**ASSIGNMENT:**
Please print every record below exactly as it appears, but leave out the pictures.

(Saved data entries)
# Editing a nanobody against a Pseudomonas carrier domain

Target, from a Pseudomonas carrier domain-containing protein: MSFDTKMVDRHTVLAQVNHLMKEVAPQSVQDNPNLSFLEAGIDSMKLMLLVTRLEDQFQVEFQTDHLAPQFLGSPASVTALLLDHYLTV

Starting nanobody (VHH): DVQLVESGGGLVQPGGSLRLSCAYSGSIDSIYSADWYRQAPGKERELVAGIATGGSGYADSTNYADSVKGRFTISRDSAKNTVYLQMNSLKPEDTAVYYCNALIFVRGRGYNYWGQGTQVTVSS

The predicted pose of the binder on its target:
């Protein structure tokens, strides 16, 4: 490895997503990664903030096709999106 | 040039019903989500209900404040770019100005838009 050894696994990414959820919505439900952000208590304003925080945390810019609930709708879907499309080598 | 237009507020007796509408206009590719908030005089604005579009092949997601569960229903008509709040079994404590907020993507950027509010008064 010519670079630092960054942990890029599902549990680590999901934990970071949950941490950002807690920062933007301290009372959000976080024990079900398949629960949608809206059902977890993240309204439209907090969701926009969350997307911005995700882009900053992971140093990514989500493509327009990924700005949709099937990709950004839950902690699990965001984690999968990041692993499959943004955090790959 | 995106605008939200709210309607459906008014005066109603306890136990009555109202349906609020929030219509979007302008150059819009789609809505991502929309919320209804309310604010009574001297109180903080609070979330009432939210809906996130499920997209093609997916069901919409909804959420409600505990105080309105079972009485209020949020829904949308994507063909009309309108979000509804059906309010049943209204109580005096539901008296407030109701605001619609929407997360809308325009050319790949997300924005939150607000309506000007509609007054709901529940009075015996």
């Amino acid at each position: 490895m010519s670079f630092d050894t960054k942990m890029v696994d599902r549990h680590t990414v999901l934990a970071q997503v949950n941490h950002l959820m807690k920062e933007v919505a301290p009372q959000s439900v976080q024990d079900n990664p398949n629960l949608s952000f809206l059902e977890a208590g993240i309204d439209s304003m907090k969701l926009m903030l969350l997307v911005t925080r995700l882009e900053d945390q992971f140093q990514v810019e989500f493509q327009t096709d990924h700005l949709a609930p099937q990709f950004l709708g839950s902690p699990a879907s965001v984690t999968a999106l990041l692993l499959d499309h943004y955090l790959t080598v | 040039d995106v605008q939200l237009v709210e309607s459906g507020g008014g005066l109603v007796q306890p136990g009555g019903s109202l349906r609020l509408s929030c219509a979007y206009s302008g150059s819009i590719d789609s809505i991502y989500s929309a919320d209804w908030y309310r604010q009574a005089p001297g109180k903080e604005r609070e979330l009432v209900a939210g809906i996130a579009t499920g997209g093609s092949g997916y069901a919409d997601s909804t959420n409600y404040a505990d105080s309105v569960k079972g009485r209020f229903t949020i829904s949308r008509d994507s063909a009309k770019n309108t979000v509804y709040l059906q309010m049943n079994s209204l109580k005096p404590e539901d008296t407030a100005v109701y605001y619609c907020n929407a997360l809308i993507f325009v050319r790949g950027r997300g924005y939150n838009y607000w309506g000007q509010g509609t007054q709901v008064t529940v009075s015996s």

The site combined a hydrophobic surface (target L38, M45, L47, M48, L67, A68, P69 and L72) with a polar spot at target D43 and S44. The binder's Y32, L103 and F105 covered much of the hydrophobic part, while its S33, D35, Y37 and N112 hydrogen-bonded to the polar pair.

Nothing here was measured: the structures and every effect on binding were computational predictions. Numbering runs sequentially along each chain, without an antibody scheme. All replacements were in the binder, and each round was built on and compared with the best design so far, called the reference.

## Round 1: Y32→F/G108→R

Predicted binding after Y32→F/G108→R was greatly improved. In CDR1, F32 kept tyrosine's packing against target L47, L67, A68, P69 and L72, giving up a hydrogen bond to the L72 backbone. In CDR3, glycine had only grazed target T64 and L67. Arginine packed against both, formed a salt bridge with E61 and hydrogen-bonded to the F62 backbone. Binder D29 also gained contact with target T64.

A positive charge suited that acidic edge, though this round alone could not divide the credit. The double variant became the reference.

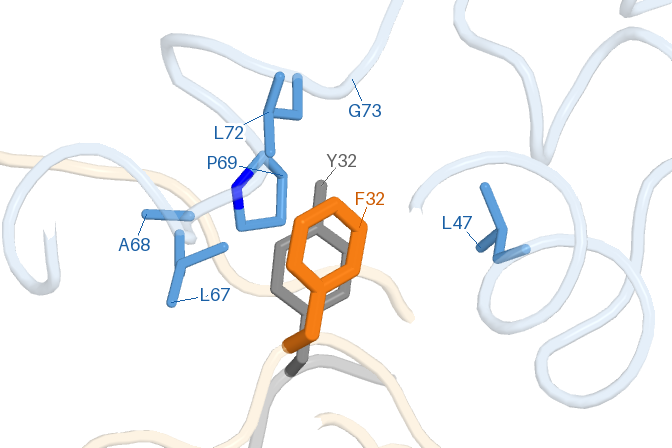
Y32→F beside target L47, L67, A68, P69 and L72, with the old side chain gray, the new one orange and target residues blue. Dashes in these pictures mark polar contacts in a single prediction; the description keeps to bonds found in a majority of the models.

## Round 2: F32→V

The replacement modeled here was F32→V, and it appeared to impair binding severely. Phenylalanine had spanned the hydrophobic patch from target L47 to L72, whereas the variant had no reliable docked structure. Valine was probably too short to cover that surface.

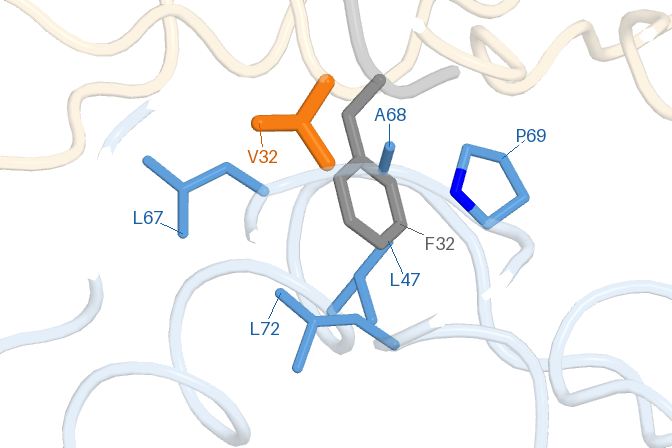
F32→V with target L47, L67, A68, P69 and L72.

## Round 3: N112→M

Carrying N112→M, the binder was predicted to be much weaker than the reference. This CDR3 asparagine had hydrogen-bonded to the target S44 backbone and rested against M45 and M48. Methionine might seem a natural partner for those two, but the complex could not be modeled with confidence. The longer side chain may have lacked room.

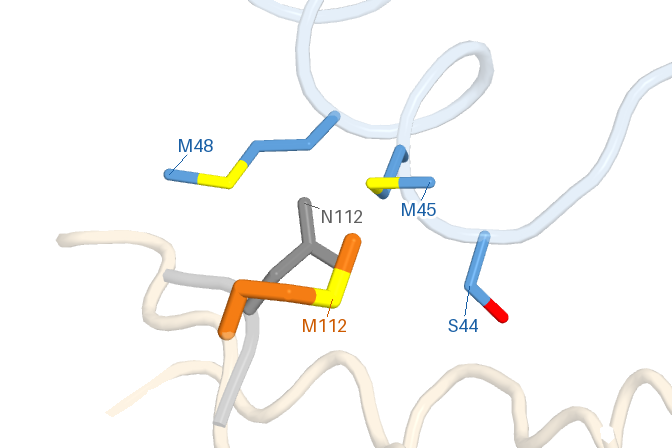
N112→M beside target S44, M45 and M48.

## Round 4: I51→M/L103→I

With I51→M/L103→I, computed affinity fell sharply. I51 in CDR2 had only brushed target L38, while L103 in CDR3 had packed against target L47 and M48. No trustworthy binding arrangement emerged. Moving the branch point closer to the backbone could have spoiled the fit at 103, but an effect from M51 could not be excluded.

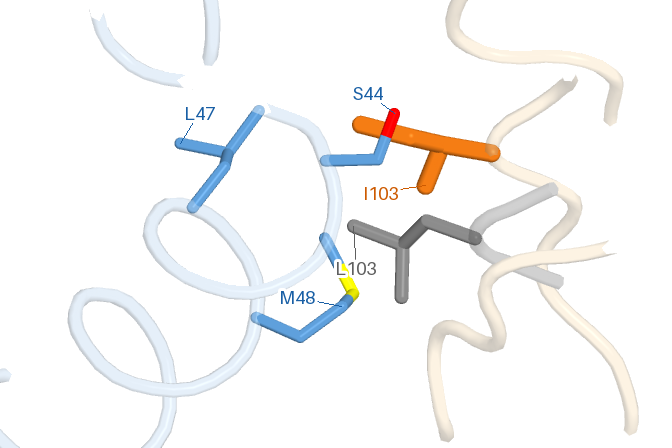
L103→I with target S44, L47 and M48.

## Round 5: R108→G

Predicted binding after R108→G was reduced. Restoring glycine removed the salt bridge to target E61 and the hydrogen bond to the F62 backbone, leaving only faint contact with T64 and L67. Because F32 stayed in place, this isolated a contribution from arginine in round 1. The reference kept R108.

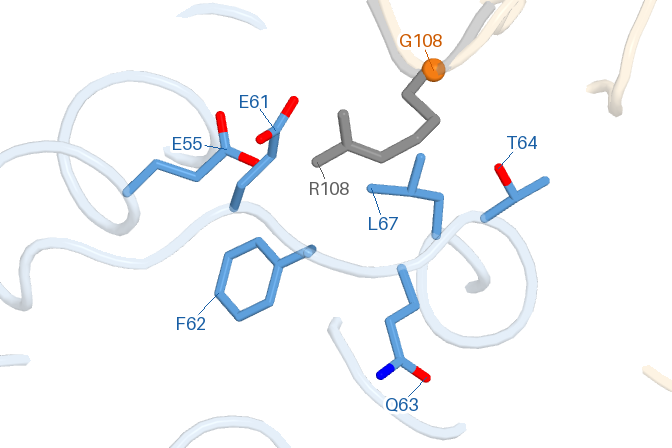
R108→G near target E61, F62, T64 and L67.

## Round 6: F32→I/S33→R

**TASK ANSWER:**
# Editing a nanobody against a Pseudomonas carrier domain

Target, from a Pseudomonas carrier domain-containing protein: MSFDTKMVDRHTVLAQVNHLMKEVAPQSVQDNPNLSFLEAGIDSMKLMLLVTRLEDQFQVEFQTDHLAPQFLGSPASVTALLLDHYLTV

Starting nanobody (VHH): DVQLVESGGGLVQPGGSLRLSCAYSGSIDSIYSADWYRQAPGKERELVAGIATGGSGYADSTNYADSVKGRFTISRDSAKNTVYLQMNSLKPEDTAVYYCNALIFVRGRGYNYWGQGTQVTVSS

The predicted pose of the binder on its target:
């Protein structure tokens, strides 16, 4: 490895997503990664903030096709999106 | 040039019903989500209900404040770019100005838009 050894696994990414959820919505439900952000208590304003925080945390810019609930709708879907499309080598 | 237009507020007796509408206009590719908030005089604005579009092949997601569960229903008509709040079994404590907020993507950027509010008064 010519670079630092960054942990890029599902549990680590999901934990970071949950941490950002807690920062933007301290009372959000976080024990079900398949629960949608809206059902977890993240309204439209907090969701926009969350997307911005995700882009900053992971140093990514989500493509327009990924700005949709099937990709950004839950902690699990965001984690999968990041692993499959943004955090790959 | 995106605008939200709210309607459906008014005066109603306890136990009555109202349906609020929030219509979007302008150059819009789609809505991502929309919320209804309310604010009574001297109180903080609070979330009432939210809906996130499920997209093609997916069901919409909804959420409600505990105080309105079972009485209020949020829904949308994507063909009309309108979000509804059906309010049943209204109580005096539901008296407030109701605001619609929407997360809308325009050319790949997300924005939150607000309506000007509609007054709901529940009075015996």
């Amino acid at each position: 490895m010519s670079f630092d050894t960054k942990m890029v696994d599902r549990h680590t990414v999901l934990a970071q997503v949950n941490h950002l959820m807690k920062e933007v919505a301290p009372q959000s439900v976080q024990d079900n990664p398949n629960l949608s952000f809206l059902e977890a208590g993240i309204d439209s304003m907090k969701l926009m903030l969350l997307v911005t925080r995700l882009e900053d945390q992971f140093q990514v810019e989500f493509q327009t096709d990924h700005l949709a609930p099937q990709f950004l709708g839950s902690p699990a879907s965001v984690t999968a999106l990041l692993l499959d499309h943004y955090l790959t080598v | 040039d995106v605008q939200l237009v709210e309607s459906g507020g008014g005066l109603v007796q306890p136990g009555g019903s109202l349906r609020l509408s929030c219509a979007y206009s302008g150059s819009i590719d789609s809505i991502y989500s929309a919320d209804w908030y309310r604010q009574a005089p001297g109180k903080e604005r609070e979330l009432v209900a939210g809906i996130a579009t499920g997209g093609s092949g997916y069901a919409d997601s909804t959420n409600y404040a505990d105080s309105v569960k079972g009485r209020f229903t949020i829904s949308r008509d994507s063909a009309k770019n309108t979000v509804y709040l059906q309010m049943n079994s209204l109580k005096p404590e539901d008296t407030a100005v109701y605001y619609c907020n929407a997360l809308i993507f325009v050319r790949g950027r997300g924005y939150n838009y607000w309506g000007q509010g509609t007054q709901v008064t529940v009075s015996s």

The site combined a hydrophobic surface (target L38, M45, L47, M48, L67, A68, P69 and L72) with a polar spot at target D43 and S44. The binder's Y32, L103 and F105 covered much of the hydrophobic part, while its S33, D35, Y37 and N112 hydrogen-bonded to the polar pair.

Nothing here was measured: the structures and every effect on binding were computational predictions. Numbering runs sequentially along each chain, without an antibody scheme. All replacements were in the binder, and each round was built on and compared with the best design so far, called the reference.

## Round 1: Y32→F/G108→R

Predicted binding after Y32→F/G108→R was greatly improved. In CDR1, F32 kept tyrosine's packing against target L47, L67, A68, P69 and L72, giving up a hydrogen bond to the L72 backbone. In CDR3, glycine had only grazed target T64 and L67. Arginine packed against both, formed a salt bridge with E61 and hydrogen-bonded to the F62 backbone. Binder D29 also gained contact with target T64.

A positive charge suited that acidic edge, though this round alone could not divide the credit. The double variant became the reference.

Y32→F beside target L47, L67, A68, P69 and L72, with the old side chain gray, the new one orange and target residues blue. Dashes in these pictures mark polar contacts in a single prediction; the description keeps to bonds found in a majority of the models.

## Round 2: F32→V

The replacement modeled here was F32→V, and it appeared to impair binding severely. Phenylalanine had spanned the hydrophobic patch from target L47 to L72, whereas the variant had no reliable docked structure. Valine was probably too short to cover that surface.

F32→V with target L47, L67, A68, P69 and L72.

## Round 3: N112→M

Carrying N112→M, the binder was predicted to be much weaker than the reference. This CDR3 asparagine had hydrogen-bonded to the target S44 backbone and rested against M45 and M48. Methionine might seem a natural partner for those two, but the complex could not be modeled with confidence. The longer side chain may have lacked room.

N112→M beside target S44, M45 and M48.

## Round 4: I51→M/L103→I

With I51→M/L103→I, computed affinity fell sharply. I51 in CDR2 had only brushed target L38, while L103 in CDR3 had packed against target L47 and M48. No trustworthy binding arrangement emerged. Moving the branch point closer to the backbone could have spoiled the fit at 103, but an effect from M51 could not be excluded.

L103→I with target S44, L47 and M48.

## Round 5: R108→G

Predicted binding after R108→G was reduced. Restoring glycine removed the salt bridge to target E61 and the hydrogen bond to the F62 backbone, leaving only faint contact with T64 and L67. Because F32 stayed in place, this isolated a contribution from arginine in round 1. The reference kept R108.

R108→G near target E61, F62, T64 and L67.

## Round 6: F32→I/S33→R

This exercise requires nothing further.